Rumah tradisi ini sebagai peninggalan nenek moyang dari Suku Sahu yang ada pada Pulau Halmahera Barat, Maluku Utara.
2. Rumah Kebiasaan Sasadu
Nama sasadu sendiri datang dari kata sasa-sela-lamo yang bermakna besar serta tatadus-tadus yang punya makna berlindung. Dalam kata lain, sasadu dapat didefinisikan jadi rumah besar yang dipakai untuk berlindung.
Seperti dalam rumah Baileo, rumah Sasadu pula dipakai menjadi balai etika yang dipakai untuk diskusi masyarakat.
Dengan peranan itu, jadi rumah Sasadu direncanakan punyai wujud serta ukuran yang lumayan luas, tiada dinding, dan cuman terdiri dari 1 area saja tanpa pemisah.
Tidak seperti rumah Baileo, rumah Sasadu bukan model rumah pentas. Manfaat tiang penyangga di rumah ini cuma untuk pemangku untuk rangka atap.

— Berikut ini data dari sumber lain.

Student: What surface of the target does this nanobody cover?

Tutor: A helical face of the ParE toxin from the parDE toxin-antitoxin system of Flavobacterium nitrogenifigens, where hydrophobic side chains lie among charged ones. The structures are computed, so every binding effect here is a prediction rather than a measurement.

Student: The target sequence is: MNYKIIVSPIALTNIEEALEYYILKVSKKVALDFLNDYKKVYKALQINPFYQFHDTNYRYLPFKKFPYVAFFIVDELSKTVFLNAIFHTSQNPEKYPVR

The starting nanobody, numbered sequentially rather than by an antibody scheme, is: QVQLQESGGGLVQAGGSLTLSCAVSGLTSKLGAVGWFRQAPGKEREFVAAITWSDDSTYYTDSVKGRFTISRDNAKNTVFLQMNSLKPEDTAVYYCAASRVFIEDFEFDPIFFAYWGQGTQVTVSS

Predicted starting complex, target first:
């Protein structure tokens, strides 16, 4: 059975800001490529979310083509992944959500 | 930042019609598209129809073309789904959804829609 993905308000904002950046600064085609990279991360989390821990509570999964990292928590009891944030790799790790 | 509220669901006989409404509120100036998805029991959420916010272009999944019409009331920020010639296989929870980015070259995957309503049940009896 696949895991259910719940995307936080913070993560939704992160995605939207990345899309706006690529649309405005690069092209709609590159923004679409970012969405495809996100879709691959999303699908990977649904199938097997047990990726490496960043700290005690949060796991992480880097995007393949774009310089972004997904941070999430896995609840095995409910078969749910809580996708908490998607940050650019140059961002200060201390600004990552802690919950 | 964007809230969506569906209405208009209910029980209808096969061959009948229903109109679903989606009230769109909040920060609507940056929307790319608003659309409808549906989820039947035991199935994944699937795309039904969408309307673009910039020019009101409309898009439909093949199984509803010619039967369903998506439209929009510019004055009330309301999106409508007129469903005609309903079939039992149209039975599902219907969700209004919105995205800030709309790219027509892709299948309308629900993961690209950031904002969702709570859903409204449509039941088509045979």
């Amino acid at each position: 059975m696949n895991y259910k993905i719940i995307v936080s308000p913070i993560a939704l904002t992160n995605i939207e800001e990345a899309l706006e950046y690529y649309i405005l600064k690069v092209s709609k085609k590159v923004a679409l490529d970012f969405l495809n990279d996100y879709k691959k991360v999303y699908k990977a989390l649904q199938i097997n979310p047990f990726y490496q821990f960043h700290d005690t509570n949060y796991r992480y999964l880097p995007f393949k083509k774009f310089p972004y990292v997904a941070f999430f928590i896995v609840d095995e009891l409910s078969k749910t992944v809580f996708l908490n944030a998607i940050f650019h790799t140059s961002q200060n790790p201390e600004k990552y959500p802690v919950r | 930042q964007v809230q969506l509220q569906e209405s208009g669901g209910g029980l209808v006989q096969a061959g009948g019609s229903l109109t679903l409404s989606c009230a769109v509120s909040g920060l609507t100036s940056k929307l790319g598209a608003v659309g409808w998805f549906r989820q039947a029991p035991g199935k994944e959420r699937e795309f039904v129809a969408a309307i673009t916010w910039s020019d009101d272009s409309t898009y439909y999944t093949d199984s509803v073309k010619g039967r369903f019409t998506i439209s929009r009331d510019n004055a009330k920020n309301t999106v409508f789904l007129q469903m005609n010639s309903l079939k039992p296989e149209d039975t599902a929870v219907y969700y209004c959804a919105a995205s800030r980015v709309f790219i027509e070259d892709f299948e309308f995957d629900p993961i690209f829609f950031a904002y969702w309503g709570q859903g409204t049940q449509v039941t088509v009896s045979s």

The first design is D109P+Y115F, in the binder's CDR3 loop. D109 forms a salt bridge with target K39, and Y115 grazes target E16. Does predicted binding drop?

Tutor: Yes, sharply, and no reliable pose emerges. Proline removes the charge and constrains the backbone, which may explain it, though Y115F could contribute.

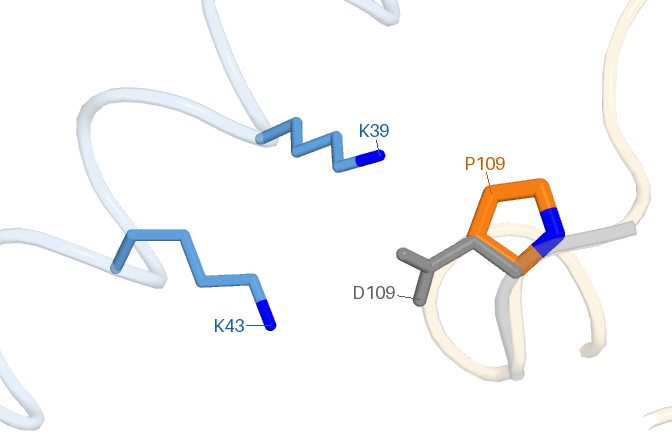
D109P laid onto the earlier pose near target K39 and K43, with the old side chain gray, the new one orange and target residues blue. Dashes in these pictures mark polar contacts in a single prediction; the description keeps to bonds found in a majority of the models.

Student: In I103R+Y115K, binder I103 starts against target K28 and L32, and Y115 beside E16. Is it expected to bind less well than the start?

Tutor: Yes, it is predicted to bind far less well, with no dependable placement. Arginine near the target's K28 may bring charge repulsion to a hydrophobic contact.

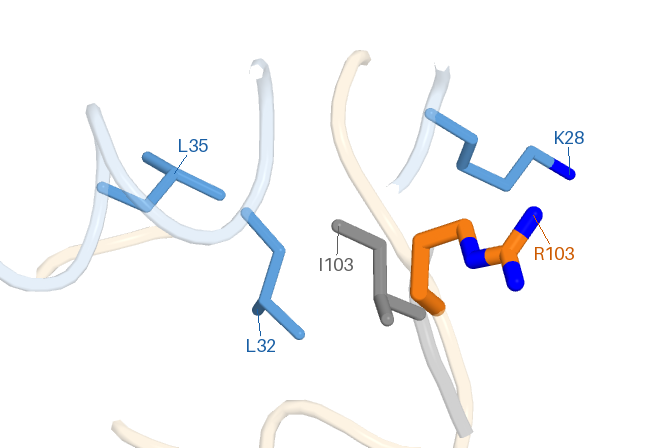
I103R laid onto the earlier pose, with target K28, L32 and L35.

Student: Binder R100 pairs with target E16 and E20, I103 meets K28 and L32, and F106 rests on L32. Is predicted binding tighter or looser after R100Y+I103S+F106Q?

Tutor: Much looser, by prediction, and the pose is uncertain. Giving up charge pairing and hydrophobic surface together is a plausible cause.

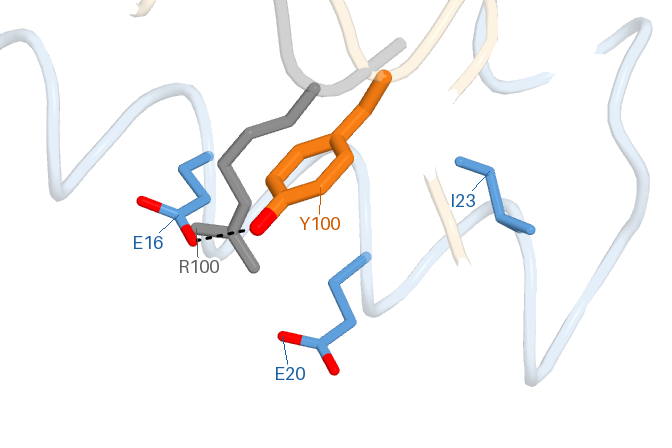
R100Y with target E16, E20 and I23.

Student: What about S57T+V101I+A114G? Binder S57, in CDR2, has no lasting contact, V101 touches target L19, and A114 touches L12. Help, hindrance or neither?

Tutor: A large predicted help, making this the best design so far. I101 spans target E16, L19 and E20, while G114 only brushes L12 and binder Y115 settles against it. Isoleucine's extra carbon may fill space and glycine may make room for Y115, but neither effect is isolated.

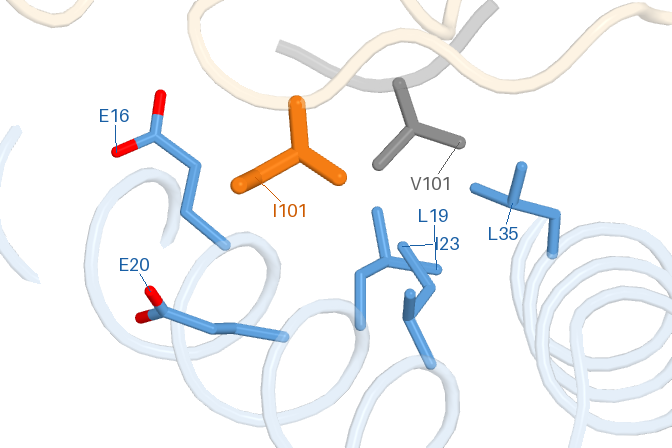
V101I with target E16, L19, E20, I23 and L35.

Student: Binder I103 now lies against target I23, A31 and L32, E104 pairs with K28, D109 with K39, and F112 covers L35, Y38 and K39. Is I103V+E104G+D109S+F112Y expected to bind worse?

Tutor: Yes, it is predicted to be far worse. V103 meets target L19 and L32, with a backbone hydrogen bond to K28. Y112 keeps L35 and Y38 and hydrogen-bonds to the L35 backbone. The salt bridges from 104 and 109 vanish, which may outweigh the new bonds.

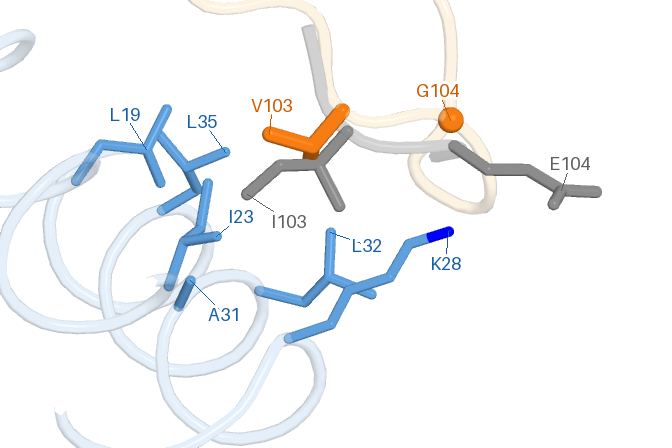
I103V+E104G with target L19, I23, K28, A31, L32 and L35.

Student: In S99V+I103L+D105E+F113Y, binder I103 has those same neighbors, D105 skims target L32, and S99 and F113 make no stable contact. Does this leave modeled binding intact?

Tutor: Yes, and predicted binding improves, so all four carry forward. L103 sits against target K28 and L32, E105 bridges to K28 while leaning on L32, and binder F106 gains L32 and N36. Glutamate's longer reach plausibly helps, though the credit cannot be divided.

Pada rumah tradisi Sasadu, tiang pemangku disangkutkan dengan memakai balok penguat tanpa memanfaatkan paku dan cuman memakai pasak kayu.
Sementara pada bagian-bagian balok penguat kerap dipakai jadi tempat duduk. Di mana sela di antara balok ditambah dengan skema kayu atau bambu yang membuat bale-bale atau dipan.
Di rumah tradisi ini nampak sejumlah tiang yang tidak tersambung dengan lainnya lantaran buat buka jalan yang berperan selaku tempat masuk-keluar rumah.
Sedikitnya ada kurang lebih 6 jalan masuk ke rumah rutinitas, yang terdiri dari 2 pintu masuk untuk para wanita, dua pintu masuk untuk golongan pria, serta dua pintu masuk untuk tamu.
Sementara kerangka atapnya memakai material bambu yang diikat dengan ijuk, dan pada sisi atap dibikin dari anyaman daun kelapa atau daun sagu yang bisa bertahan dalam kurun waktu lumayan lama.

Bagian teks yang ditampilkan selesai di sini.